Intellias (3.8/5) is the better choice when product companies and enterprises needing ML integrated into digital platforms with MLOps infrastructure and production operations. If your situation matches those criteria, Intellias is a competitive option.
Related comparisons
Fractal Analytics vs Intellias FAQ
Is Fractal Analytics better than Intellias?
Fractal Analytics (3.9/5) scores higher overall, but "better" depends on your use case. Fractal Analytics is better for fortune 500 companies in consumer packaged goods, retail, and insurance needing enterprise-scale AI and analytics programmes. Intellias is better for product companies and enterprises needing ML integrated into digital platforms with MLOps infrastructure and production operations.
How do Fractal Analytics and Intellias differ in pricing?
Fractal Analytics uses dedicated team, t&m, retainer pricing with a minimum engagement of $200K+. Intellias uses dedicated team, t&m, fixed project pricing with a minimum engagement of $100K. Neither firm publishes a full rate card; a discovery call is required for project-specific quotes.
Which is better for enterprise: Fractal Analytics or Intellias?
Intellias is the larger team and typically the better enterprise-scale choice.

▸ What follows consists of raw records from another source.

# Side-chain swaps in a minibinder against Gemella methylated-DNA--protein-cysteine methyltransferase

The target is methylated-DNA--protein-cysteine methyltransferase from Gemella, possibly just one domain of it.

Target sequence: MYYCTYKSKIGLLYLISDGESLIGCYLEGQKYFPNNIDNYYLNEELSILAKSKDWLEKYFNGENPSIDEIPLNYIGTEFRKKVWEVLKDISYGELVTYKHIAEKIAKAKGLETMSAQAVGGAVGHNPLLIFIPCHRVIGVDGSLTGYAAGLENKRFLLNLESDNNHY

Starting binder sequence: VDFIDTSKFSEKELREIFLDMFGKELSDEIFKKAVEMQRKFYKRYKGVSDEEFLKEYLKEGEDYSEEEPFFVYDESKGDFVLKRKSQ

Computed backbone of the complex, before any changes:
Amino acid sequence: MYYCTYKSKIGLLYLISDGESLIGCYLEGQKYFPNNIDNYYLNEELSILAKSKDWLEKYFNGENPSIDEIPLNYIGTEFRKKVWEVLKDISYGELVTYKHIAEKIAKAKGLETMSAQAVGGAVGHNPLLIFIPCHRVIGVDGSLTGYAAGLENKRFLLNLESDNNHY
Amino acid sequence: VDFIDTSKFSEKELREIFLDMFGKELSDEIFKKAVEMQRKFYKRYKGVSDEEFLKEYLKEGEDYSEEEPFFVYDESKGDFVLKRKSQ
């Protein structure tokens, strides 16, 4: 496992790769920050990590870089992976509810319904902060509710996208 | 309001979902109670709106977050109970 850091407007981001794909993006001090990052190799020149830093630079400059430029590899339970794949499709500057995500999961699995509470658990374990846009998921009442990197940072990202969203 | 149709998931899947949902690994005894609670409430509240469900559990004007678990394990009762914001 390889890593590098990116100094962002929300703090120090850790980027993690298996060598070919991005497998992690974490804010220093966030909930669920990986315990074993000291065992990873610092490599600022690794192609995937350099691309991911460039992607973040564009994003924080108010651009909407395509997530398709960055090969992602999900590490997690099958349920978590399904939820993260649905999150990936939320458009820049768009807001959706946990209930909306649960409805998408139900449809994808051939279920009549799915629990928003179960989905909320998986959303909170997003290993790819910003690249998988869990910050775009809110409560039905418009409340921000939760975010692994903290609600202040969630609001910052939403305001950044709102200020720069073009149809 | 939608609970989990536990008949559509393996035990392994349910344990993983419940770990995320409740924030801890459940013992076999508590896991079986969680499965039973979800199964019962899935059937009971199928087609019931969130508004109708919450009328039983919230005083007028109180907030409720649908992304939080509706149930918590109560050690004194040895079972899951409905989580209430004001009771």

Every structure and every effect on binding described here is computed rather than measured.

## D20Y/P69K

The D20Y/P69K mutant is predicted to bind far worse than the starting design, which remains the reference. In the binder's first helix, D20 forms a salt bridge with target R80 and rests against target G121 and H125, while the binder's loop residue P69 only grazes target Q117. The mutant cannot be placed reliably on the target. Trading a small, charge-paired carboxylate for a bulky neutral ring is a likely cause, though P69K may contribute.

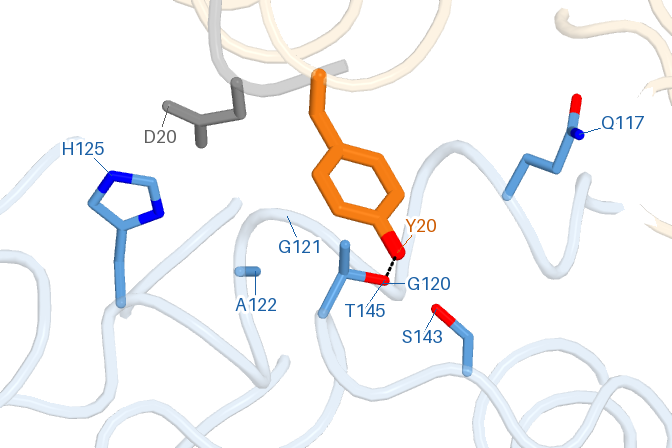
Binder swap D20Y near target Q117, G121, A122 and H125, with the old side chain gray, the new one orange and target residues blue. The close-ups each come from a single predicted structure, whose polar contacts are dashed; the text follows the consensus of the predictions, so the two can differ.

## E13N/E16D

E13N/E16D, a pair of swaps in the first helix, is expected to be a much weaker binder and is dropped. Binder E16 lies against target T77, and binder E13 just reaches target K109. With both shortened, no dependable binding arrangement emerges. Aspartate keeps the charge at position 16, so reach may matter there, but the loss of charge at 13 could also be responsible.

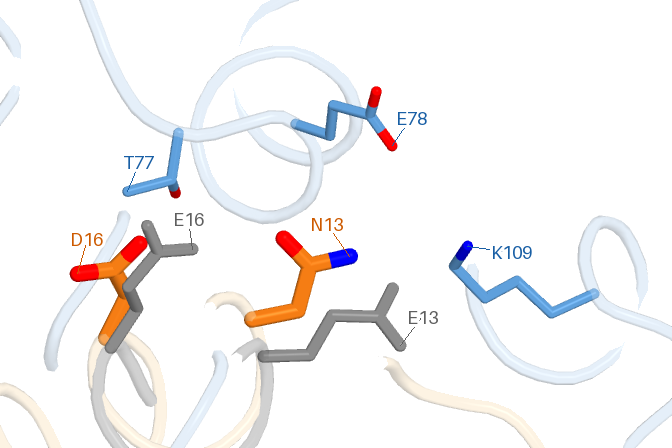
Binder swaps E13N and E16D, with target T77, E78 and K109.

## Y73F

For very large programmes, verify team size and compliance coverage directly with each company before shortlisting.
What are the main differences between Fractal Analytics and Intellias?

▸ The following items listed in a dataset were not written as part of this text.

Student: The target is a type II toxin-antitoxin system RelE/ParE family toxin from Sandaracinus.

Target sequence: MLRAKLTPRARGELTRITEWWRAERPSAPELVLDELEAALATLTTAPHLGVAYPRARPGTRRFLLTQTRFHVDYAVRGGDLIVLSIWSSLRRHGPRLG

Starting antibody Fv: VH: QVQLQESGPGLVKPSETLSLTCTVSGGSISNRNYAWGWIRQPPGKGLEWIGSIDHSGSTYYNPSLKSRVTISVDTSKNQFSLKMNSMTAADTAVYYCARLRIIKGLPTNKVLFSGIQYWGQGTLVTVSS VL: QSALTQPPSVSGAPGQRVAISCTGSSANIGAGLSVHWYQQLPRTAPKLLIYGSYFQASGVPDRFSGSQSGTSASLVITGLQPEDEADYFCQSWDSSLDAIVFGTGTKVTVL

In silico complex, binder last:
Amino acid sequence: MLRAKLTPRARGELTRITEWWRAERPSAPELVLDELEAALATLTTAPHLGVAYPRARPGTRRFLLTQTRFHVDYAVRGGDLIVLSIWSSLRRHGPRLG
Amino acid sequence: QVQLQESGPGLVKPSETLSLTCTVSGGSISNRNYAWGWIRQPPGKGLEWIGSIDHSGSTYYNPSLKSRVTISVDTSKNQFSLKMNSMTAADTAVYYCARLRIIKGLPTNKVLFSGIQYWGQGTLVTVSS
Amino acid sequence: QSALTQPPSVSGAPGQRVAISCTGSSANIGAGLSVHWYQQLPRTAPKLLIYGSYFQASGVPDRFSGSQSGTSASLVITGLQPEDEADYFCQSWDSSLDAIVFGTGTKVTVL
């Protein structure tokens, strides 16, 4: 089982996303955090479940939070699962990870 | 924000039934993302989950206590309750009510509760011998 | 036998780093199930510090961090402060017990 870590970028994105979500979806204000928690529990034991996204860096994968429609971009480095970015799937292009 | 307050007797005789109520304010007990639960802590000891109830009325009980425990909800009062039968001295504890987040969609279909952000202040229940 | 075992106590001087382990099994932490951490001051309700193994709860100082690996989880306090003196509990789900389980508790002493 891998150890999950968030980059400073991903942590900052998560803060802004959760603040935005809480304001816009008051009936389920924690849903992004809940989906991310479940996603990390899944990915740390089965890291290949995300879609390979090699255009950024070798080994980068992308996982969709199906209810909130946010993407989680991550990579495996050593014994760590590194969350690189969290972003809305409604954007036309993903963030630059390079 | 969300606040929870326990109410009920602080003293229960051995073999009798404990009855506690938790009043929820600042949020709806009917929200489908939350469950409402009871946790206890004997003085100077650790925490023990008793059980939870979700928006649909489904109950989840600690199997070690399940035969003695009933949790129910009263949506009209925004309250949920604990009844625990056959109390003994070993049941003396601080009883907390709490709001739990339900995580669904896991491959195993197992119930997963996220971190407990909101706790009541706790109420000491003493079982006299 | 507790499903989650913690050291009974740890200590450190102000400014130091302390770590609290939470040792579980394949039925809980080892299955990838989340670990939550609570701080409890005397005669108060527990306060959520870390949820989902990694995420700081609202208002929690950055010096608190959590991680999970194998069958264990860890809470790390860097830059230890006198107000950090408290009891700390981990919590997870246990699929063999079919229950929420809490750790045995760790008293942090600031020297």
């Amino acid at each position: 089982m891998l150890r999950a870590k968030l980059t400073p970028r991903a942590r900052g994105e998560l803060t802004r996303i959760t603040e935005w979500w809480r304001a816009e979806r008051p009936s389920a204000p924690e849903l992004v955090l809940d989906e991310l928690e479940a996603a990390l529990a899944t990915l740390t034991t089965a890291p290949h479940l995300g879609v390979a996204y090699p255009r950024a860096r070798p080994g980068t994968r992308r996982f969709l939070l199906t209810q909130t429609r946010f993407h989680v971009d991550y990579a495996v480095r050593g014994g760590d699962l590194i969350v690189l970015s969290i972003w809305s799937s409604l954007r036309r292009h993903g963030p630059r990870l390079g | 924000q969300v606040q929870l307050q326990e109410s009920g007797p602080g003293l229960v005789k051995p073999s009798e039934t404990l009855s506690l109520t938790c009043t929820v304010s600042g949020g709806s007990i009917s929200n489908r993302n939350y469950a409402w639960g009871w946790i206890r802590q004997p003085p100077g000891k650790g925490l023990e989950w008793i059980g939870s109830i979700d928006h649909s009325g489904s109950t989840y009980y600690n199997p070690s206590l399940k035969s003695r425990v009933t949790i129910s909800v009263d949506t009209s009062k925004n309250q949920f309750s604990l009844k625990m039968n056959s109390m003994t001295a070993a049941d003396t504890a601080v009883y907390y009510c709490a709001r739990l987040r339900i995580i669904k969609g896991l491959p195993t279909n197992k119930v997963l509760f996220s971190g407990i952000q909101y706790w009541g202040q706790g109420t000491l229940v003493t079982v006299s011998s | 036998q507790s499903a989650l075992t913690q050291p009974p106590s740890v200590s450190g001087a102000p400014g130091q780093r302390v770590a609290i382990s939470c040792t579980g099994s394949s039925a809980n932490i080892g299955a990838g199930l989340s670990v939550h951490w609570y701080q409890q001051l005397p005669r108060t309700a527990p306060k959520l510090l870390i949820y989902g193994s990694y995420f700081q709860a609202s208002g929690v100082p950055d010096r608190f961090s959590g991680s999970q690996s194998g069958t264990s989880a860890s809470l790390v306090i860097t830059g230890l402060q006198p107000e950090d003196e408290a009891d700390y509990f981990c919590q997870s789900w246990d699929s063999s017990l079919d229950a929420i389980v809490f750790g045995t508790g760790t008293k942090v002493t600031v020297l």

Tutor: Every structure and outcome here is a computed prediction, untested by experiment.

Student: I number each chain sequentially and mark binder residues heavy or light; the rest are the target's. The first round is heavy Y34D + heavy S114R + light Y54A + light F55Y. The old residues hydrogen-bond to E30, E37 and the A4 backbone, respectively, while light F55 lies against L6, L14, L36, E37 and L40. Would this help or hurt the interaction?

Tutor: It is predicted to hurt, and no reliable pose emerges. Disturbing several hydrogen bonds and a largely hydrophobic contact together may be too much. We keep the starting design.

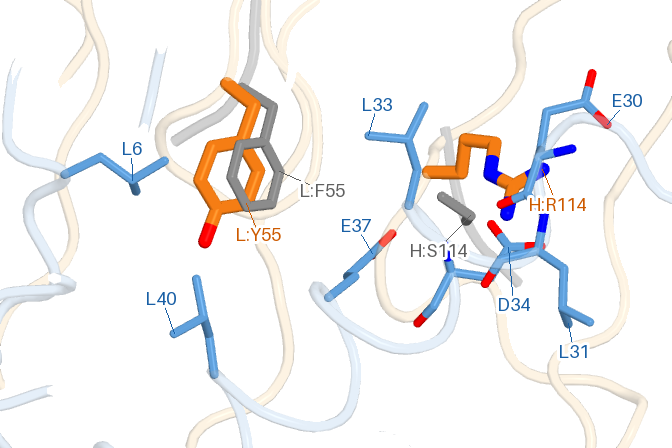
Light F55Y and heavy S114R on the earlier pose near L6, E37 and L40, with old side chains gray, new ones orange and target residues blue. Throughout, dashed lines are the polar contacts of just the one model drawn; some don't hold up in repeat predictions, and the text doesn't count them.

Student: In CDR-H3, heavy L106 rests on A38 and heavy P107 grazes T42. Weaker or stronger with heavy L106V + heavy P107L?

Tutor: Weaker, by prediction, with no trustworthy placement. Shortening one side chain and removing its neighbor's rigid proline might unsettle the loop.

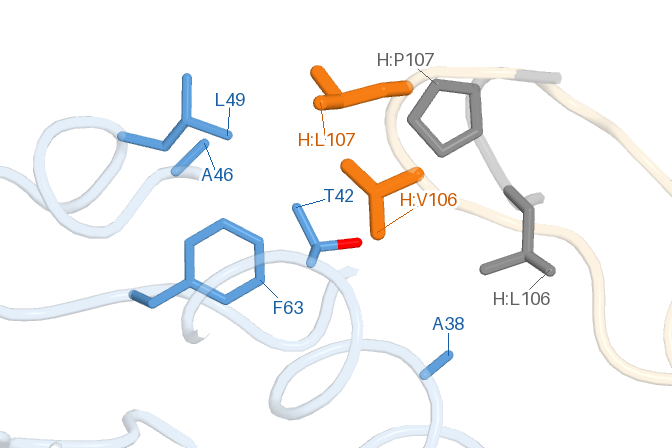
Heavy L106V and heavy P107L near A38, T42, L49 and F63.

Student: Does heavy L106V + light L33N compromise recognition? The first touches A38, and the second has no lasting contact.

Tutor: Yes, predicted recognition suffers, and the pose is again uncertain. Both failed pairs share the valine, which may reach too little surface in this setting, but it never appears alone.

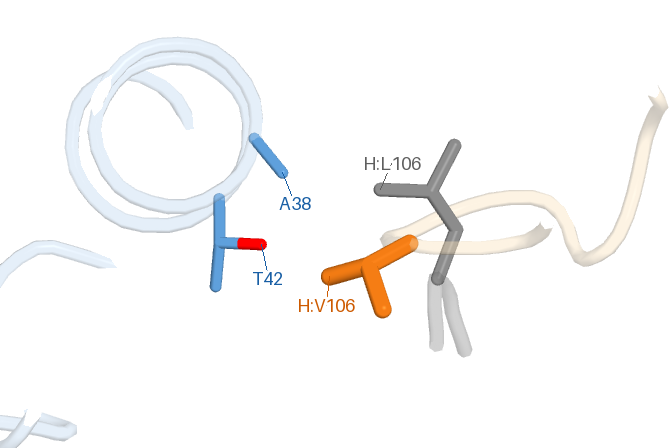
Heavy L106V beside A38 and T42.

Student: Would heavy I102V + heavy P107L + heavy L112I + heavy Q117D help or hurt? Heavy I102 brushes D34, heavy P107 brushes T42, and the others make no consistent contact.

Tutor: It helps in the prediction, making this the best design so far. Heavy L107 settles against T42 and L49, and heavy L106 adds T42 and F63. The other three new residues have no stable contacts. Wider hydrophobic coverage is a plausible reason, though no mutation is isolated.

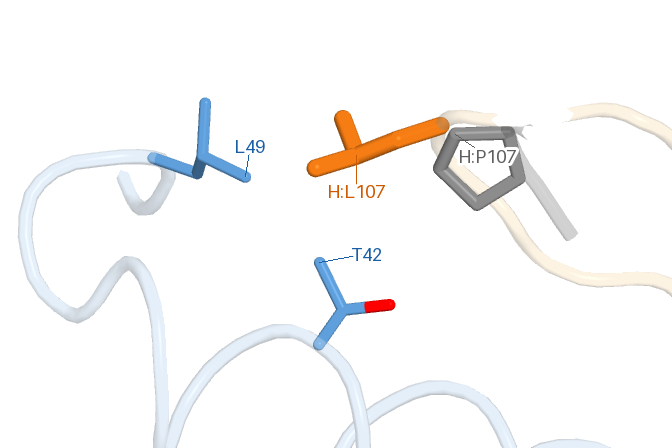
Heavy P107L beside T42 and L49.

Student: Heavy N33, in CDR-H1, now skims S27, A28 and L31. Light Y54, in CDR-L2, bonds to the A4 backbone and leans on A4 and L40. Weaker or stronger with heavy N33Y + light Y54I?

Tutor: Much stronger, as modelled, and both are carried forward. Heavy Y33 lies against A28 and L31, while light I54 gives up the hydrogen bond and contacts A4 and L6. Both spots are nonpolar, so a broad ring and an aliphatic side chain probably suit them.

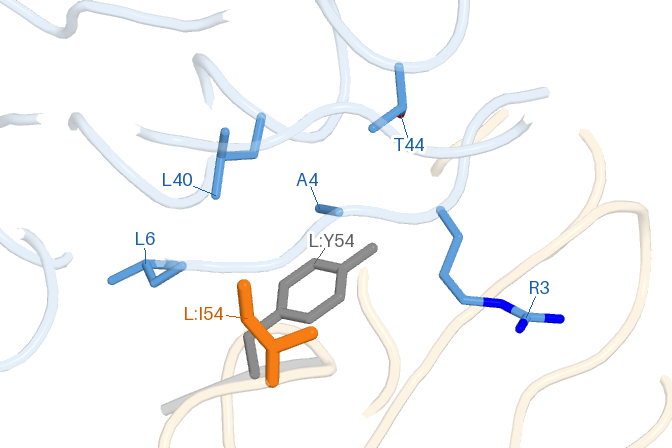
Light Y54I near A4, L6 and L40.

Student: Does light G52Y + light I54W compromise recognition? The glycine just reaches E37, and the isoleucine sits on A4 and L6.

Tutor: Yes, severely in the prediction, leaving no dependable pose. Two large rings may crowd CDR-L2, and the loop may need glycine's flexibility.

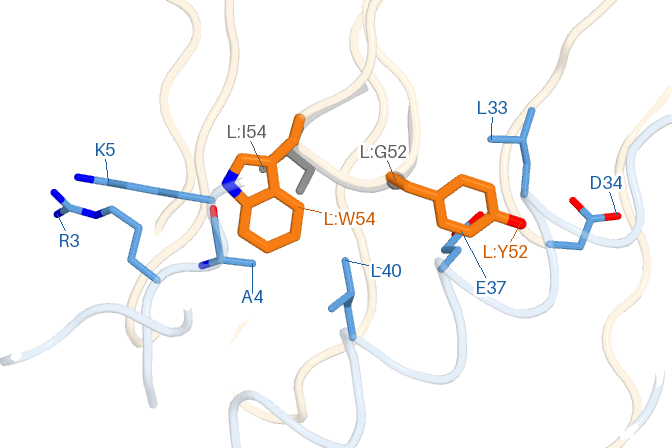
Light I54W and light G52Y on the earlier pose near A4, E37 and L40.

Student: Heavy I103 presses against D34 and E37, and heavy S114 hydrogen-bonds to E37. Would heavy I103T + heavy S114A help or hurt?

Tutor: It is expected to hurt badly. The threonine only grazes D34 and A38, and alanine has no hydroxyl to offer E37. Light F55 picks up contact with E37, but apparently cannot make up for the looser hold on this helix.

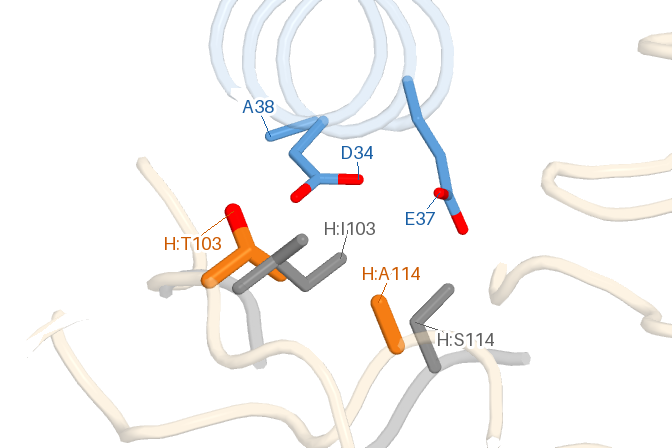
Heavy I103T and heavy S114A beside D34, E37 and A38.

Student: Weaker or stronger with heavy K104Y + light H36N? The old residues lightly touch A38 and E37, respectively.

Fractal Analytics's primary differentiator is: 25-year enterprise ai firm with documented fortune 500 programmes in cpg, retail, and insurance analytics across 4,000+ professionals. Intellias's primary differentiator is: product-engineering-first approach to ml with a dedicated mlops practice and documented automotive and fintech ai delivery experience. They also differ in team size (4,000+ vs 3,000–5,000), minimum engagement ($200K+ vs $100K), and primary industries served (Fintech, Healthcare vs Manufacturing, Fintech).
Last reviewed: July 2026. Verify all details directly with each company before making a decision.